江倾歌噼里啪啦讲了一堆,季宴礼看似冷淡着表情,可每次关键时刻总会接上两句。情绪价值拉满。
以至于江倾歌讲到后面,兴奋之时,单脚站在椅子上,直接拍桌而起,砰的一声,季宴礼那口饭直接卡在那里。不知道是该先咽下去,还是先捧场夸奖。

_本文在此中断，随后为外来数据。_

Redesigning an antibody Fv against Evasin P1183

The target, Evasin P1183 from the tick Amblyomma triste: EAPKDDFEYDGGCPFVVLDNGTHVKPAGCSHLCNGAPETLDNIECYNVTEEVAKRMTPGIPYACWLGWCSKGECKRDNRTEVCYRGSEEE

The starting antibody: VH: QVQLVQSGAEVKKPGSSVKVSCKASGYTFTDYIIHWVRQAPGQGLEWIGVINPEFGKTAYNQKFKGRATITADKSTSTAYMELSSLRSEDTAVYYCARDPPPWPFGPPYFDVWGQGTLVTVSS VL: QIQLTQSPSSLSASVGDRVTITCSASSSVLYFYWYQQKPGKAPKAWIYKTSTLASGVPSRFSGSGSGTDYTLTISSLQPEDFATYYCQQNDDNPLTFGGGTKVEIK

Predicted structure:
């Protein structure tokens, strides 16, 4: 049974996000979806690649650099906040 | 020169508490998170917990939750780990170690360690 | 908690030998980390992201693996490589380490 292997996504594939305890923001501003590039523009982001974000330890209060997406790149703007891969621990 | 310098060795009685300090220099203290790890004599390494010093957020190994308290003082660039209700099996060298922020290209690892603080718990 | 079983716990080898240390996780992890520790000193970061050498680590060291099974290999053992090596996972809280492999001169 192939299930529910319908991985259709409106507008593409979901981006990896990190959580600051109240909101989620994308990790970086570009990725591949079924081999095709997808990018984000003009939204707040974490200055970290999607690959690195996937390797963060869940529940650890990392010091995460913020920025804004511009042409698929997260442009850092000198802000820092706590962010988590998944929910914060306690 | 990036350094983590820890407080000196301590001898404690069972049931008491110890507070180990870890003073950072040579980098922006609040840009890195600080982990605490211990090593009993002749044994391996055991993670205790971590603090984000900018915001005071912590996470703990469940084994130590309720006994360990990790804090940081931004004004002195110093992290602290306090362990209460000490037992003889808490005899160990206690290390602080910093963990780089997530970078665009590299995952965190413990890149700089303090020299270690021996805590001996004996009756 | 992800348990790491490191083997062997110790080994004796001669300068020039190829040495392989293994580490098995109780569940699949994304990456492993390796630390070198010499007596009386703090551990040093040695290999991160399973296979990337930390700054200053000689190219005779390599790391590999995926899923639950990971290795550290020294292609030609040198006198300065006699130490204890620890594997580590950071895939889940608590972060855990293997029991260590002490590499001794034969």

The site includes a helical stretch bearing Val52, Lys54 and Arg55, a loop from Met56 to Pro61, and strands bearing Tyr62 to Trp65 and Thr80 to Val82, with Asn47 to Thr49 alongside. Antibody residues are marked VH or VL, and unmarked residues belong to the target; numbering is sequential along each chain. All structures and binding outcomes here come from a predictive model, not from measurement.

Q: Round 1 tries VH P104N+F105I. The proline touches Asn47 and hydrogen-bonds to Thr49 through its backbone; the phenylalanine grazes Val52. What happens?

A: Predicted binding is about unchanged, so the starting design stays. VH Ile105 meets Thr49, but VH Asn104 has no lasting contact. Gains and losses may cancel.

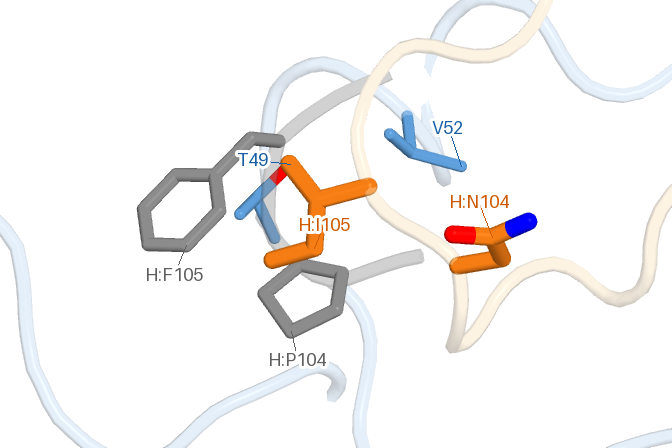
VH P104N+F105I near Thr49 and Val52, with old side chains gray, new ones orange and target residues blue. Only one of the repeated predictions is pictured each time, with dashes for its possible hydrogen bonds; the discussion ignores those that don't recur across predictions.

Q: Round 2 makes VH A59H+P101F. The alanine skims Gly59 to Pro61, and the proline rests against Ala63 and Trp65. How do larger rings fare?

江倾歌也反应了过来,就维持着这个姿势,缓慢低头和季宴礼对视上了。
【初九:噗哈哈哈,倾倾美人儿,我真的想了这辈子的伤心事了。哈哈哈哈哈哈哈。】
【江倾歌:……别笑了,他不会认为我举止粗俗,给我扔回冷宫吧。】
【初九:别灰心,从另一方面想,一代帝王就这么被你吓到了,也是可以炫耀一辈子的好吗?】
江倾歌不想和初九说话了,重新老实坐回去的时候,还试图寻找地缝钻进去。
“噗嗤。”
这时的一声轻笑,在屋子里显得格外清晰。
江倾歌转过头,是已经将饭咽下去的季宴礼。
“看来出宫这段时间,皇后收获不少啊。这是将刚说的表演,学以致用了吗?”
“是的,陛下。臣妾觉得,您每天事务繁忙,无法出宫。而只是臣妾的描述,不足以让您感受深切,特意加了些动作。”
【初九:哈哈哈哈,给你台阶你就下啊。】
【江倾歌:再笑就不礼貌了啊。】
锦月绷着笑意。
怀冬嘴角抽搐,他发现皇后娘娘诡辩的本事胜过赌局,更可怕的是,陛下还帮助皇后开脱。看来是他大惊小怪了。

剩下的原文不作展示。